* [Exercise requirements] The reply should hold every record, copied exactly, and none of the pictures.

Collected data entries

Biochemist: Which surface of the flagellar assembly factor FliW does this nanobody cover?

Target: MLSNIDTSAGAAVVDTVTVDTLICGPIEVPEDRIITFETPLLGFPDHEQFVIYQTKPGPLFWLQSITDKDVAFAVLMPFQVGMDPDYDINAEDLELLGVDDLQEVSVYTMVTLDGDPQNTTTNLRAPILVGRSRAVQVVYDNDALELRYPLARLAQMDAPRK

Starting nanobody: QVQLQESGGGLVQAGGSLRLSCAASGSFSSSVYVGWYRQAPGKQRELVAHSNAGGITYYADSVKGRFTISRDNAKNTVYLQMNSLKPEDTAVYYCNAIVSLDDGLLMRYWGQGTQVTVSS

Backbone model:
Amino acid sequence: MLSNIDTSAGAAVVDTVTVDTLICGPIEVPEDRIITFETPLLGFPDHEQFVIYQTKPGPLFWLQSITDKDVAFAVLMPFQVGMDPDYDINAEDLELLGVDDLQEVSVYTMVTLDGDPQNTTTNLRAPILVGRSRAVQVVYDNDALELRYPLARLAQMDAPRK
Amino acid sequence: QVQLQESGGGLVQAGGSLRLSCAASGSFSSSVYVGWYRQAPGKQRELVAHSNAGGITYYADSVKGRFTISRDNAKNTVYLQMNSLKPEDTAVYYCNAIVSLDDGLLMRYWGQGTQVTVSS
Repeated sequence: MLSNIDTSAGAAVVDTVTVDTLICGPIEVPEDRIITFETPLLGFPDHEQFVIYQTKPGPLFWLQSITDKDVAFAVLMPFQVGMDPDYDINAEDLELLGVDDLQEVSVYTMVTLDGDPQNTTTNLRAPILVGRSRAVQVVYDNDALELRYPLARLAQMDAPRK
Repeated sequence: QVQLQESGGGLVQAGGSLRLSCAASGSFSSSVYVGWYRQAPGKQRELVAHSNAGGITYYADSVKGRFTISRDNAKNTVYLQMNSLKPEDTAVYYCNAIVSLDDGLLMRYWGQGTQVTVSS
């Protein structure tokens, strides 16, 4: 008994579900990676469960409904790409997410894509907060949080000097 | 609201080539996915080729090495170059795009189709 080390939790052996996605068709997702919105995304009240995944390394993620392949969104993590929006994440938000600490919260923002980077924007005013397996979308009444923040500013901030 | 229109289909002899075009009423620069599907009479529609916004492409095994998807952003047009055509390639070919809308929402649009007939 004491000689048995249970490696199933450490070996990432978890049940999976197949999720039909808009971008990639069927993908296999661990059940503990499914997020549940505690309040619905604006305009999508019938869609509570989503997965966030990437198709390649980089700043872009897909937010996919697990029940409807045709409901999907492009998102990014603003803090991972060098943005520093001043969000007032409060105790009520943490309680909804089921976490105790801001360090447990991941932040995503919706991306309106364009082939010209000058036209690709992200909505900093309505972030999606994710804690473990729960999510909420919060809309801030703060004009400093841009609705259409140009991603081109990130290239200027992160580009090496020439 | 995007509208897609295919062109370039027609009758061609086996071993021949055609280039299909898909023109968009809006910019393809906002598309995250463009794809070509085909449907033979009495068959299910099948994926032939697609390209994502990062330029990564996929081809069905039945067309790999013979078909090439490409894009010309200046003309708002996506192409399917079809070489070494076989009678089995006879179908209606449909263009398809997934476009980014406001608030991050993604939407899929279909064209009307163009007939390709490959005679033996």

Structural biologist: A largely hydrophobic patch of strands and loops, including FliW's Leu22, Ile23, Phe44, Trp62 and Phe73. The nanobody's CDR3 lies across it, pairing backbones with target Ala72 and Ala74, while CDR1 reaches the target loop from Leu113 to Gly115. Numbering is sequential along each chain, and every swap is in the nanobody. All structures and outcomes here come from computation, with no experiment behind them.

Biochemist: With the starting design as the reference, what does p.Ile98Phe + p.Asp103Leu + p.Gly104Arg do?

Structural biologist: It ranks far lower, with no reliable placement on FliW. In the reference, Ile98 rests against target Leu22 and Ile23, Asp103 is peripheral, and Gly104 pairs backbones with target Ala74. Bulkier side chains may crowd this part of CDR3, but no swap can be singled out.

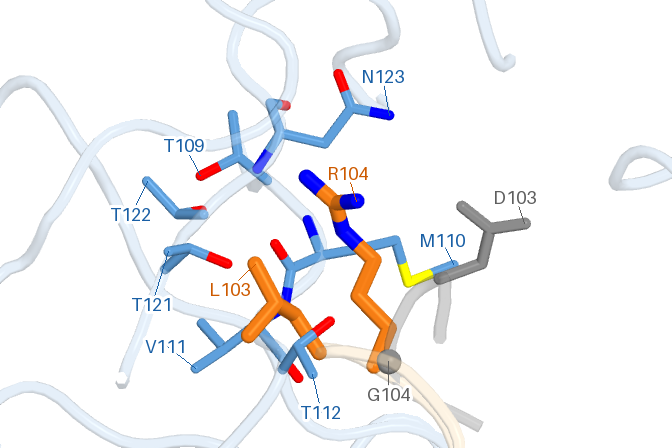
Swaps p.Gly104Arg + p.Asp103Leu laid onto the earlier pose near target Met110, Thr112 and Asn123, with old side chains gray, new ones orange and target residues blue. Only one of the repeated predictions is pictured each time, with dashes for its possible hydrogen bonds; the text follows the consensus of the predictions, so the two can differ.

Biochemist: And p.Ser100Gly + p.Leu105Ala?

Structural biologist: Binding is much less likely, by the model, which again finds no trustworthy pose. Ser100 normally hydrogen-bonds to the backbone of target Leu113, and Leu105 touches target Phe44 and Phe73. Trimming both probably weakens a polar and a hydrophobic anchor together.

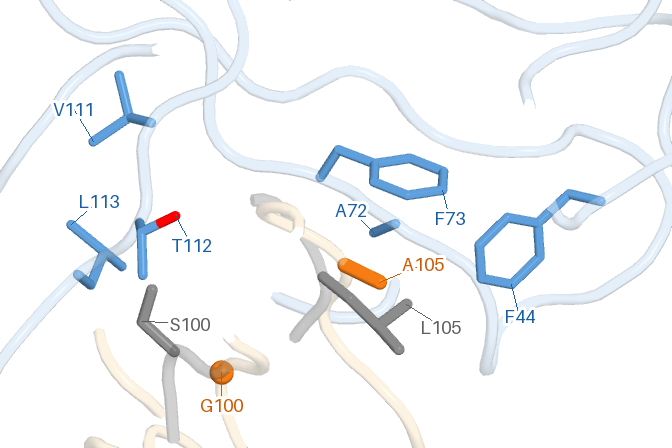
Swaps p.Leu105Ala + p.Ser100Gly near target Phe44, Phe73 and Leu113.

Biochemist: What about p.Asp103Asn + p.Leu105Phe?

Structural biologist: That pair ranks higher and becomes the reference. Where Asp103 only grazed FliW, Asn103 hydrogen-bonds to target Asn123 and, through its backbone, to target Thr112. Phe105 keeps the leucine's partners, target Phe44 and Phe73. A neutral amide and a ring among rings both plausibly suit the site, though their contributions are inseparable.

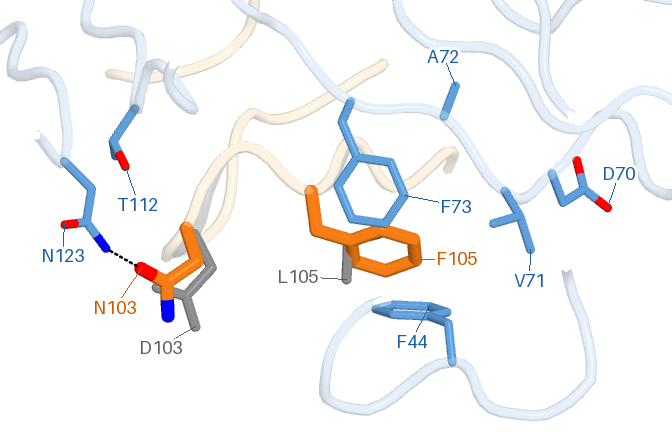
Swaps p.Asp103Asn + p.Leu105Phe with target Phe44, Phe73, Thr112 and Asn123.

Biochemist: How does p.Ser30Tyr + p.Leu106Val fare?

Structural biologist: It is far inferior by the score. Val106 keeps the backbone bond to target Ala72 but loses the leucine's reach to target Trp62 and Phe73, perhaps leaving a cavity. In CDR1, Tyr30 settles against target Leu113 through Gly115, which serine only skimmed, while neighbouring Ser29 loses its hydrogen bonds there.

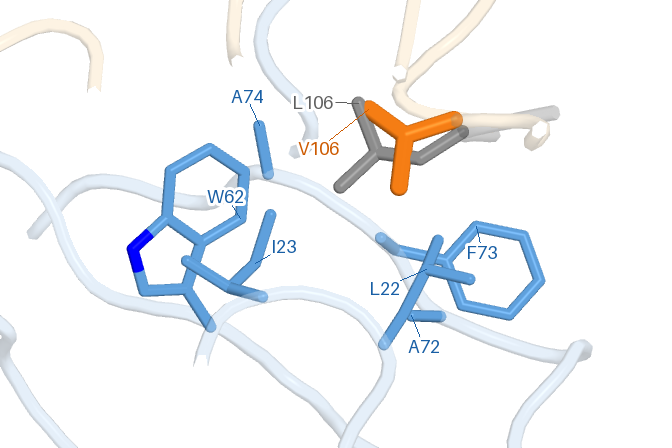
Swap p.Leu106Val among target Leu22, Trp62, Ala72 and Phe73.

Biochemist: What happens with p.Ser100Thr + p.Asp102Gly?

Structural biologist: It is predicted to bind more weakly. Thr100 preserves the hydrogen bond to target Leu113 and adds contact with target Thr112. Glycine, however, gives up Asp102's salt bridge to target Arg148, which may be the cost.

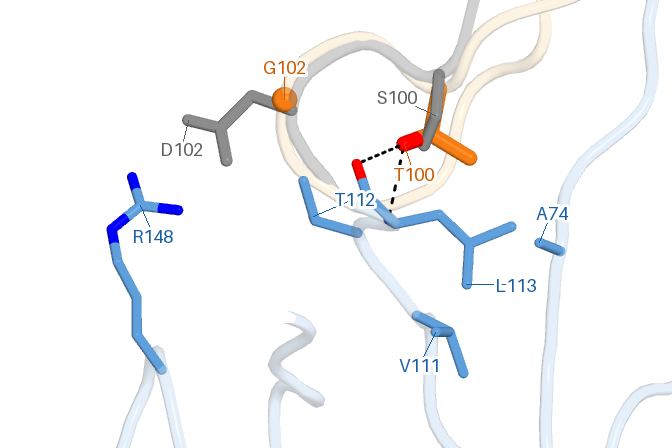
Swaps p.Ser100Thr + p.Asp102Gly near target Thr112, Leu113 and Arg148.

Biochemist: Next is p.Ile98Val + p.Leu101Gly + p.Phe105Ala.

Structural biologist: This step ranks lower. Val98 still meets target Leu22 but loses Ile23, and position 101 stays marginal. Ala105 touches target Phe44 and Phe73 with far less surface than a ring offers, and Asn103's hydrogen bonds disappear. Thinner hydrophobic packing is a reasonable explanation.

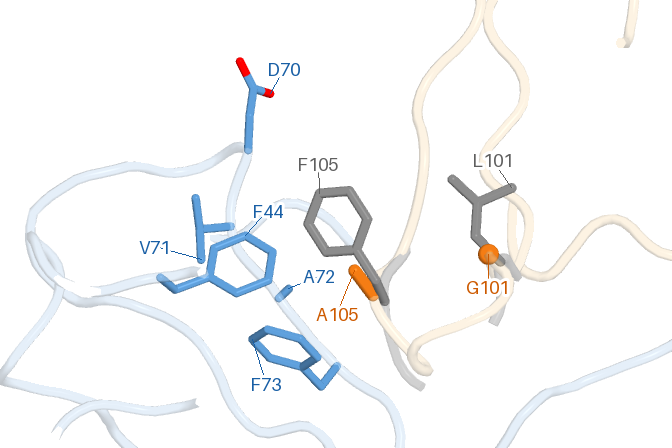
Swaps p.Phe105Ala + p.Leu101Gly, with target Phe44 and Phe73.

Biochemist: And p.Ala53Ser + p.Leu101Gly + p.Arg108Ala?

* [Completed task]
Biochemist: Which surface of the flagellar assembly factor FliW does this nanobody cover?

Target: MLSNIDTSAGAAVVDTVTVDTLICGPIEVPEDRIITFETPLLGFPDHEQFVIYQTKPGPLFWLQSITDKDVAFAVLMPFQVGMDPDYDINAEDLELLGVDDLQEVSVYTMVTLDGDPQNTTTNLRAPILVGRSRAVQVVYDNDALELRYPLARLAQMDAPRK

Starting nanobody: QVQLQESGGGLVQAGGSLRLSCAASGSFSSSVYVGWYRQAPGKQRELVAHSNAGGITYYADSVKGRFTISRDNAKNTVYLQMNSLKPEDTAVYYCNAIVSLDDGLLMRYWGQGTQVTVSS

Backbone model:
Amino acid sequence: MLSNIDTSAGAAVVDTVTVDTLICGPIEVPEDRIITFETPLLGFPDHEQFVIYQTKPGPLFWLQSITDKDVAFAVLMPFQVGMDPDYDINAEDLELLGVDDLQEVSVYTMVTLDGDPQNTTTNLRAPILVGRSRAVQVVYDNDALELRYPLARLAQMDAPRK
Amino acid sequence: QVQLQESGGGLVQAGGSLRLSCAASGSFSSSVYVGWYRQAPGKQRELVAHSNAGGITYYADSVKGRFTISRDNAKNTVYLQMNSLKPEDTAVYYCNAIVSLDDGLLMRYWGQGTQVTVSS
Repeated sequence: MLSNIDTSAGAAVVDTVTVDTLICGPIEVPEDRIITFETPLLGFPDHEQFVIYQTKPGPLFWLQSITDKDVAFAVLMPFQVGMDPDYDINAEDLELLGVDDLQEVSVYTMVTLDGDPQNTTTNLRAPILVGRSRAVQVVYDNDALELRYPLARLAQMDAPRK
Repeated sequence: QVQLQESGGGLVQAGGSLRLSCAASGSFSSSVYVGWYRQAPGKQRELVAHSNAGGITYYADSVKGRFTISRDNAKNTVYLQMNSLKPEDTAVYYCNAIVSLDDGLLMRYWGQGTQVTVSS
């Protein structure tokens, strides 16, 4: 008994579900990676469960409904790409997410894509907060949080000097 | 609201080539996915080729090495170059795009189709 080390939790052996996605068709997702919105995304009240995944390394993620392949969104993590929006994440938000600490919260923002980077924007005013397996979308009444923040500013901030 | 229109289909002899075009009423620069599907009479529609916004492409095994998807952003047009055509390639070919809308929402649009007939 004491000689048995249970490696199933450490070996990432978890049940999976197949999720039909808009971008990639069927993908296999661990059940503990499914997020549940505690309040619905604006305009999508019938869609509570989503997965966030990437198709390649980089700043872009897909937010996919697990029940409807045709409901999907492009998102990014603003803090991972060098943005520093001043969000007032409060105790009520943490309680909804089921976490105790801001360090447990991941932040995503919706991306309106364009082939010209000058036209690709992200909505900093309505972030999606994710804690473990729960999510909420919060809309801030703060004009400093841009609705259409140009991603081109990130290239200027992160580009090496020439 | 995007509208897609295919062109370039027609009758061609086996071993021949055609280039299909898909023109968009809006910019393809906002598309995250463009794809070509085909449907033979009495068959299910099948994926032939697609390209994502990062330029990564996929081809069905039945067309790999013979078909090439490409894009010309200046003309708002996506192409399917079809070489070494076989009678089995006879179908209606449909263009398809997934476009980014406001608030991050993604939407899929279909064209009307163009007939390709490959005679033996």

Structural biologist: A largely hydrophobic patch of strands and loops, including FliW's Leu22, Ile23, Phe44, Trp62 and Phe73. The nanobody's CDR3 lies across it, pairing backbones with target Ala72 and Ala74, while CDR1 reaches the target loop from Leu113 to Gly115. Numbering is sequential along each chain, and every swap is in the nanobody. All structures and outcomes here come from computation, with no experiment behind them.

Biochemist: With the starting design as the reference, what does p.Ile98Phe + p.Asp103Leu + p.Gly104Arg do?

Structural biologist: It ranks far lower, with no reliable placement on FliW. In the reference, Ile98 rests against target Leu22 and Ile23, Asp103 is peripheral, and Gly104 pairs backbones with target Ala74. Bulkier side chains may crowd this part of CDR3, but no swap can be singled out.

Swaps p.Gly104Arg + p.Asp103Leu laid onto the earlier pose near target Met110, Thr112 and Asn123, with old side chains gray, new ones orange and target residues blue. Only one of the repeated predictions is pictured each time, with dashes for its possible hydrogen bonds; the text follows the consensus of the predictions, so the two can differ.

Biochemist: And p.Ser100Gly + p.Leu105Ala?

Structural biologist: Binding is much less likely, by the model, which again finds no trustworthy pose. Ser100 normally hydrogen-bonds to the backbone of target Leu113, and Leu105 touches target Phe44 and Phe73. Trimming both probably weakens a polar and a hydrophobic anchor together.

Swaps p.Leu105Ala + p.Ser100Gly near target Phe44, Phe73 and Leu113.

Biochemist: What about p.Asp103Asn + p.Leu105Phe?

Structural biologist: That pair ranks higher and becomes the reference. Where Asp103 only grazed FliW, Asn103 hydrogen-bonds to target Asn123 and, through its backbone, to target Thr112. Phe105 keeps the leucine's partners, target Phe44 and Phe73. A neutral amide and a ring among rings both plausibly suit the site, though their contributions are inseparable.

Swaps p.Asp103Asn + p.Leu105Phe with target Phe44, Phe73, Thr112 and Asn123.

Biochemist: How does p.Ser30Tyr + p.Leu106Val fare?

Structural biologist: It is far inferior by the score. Val106 keeps the backbone bond to target Ala72 but loses the leucine's reach to target Trp62 and Phe73, perhaps leaving a cavity. In CDR1, Tyr30 settles against target Leu113 through Gly115, which serine only skimmed, while neighbouring Ser29 loses its hydrogen bonds there.

Swap p.Leu106Val among target Leu22, Trp62, Ala72 and Phe73.

Biochemist: What happens with p.Ser100Thr + p.Asp102Gly?

Structural biologist: It is predicted to bind more weakly. Thr100 preserves the hydrogen bond to target Leu113 and adds contact with target Thr112. Glycine, however, gives up Asp102's salt bridge to target Arg148, which may be the cost.

Swaps p.Ser100Thr + p.Asp102Gly near target Thr112, Leu113 and Arg148.

Biochemist: Next is p.Ile98Val + p.Leu101Gly + p.Phe105Ala.

Structural biologist: This step ranks lower. Val98 still meets target Leu22 but loses Ile23, and position 101 stays marginal. Ala105 touches target Phe44 and Phe73 with far less surface than a ring offers, and Asn103's hydrogen bonds disappear. Thinner hydrophobic packing is a reasonable explanation.

Swaps p.Phe105Ala + p.Leu101Gly, with target Phe44 and Phe73.

Biochemist: And p.Ala53Ser + p.Leu101Gly + p.Arg108Ala?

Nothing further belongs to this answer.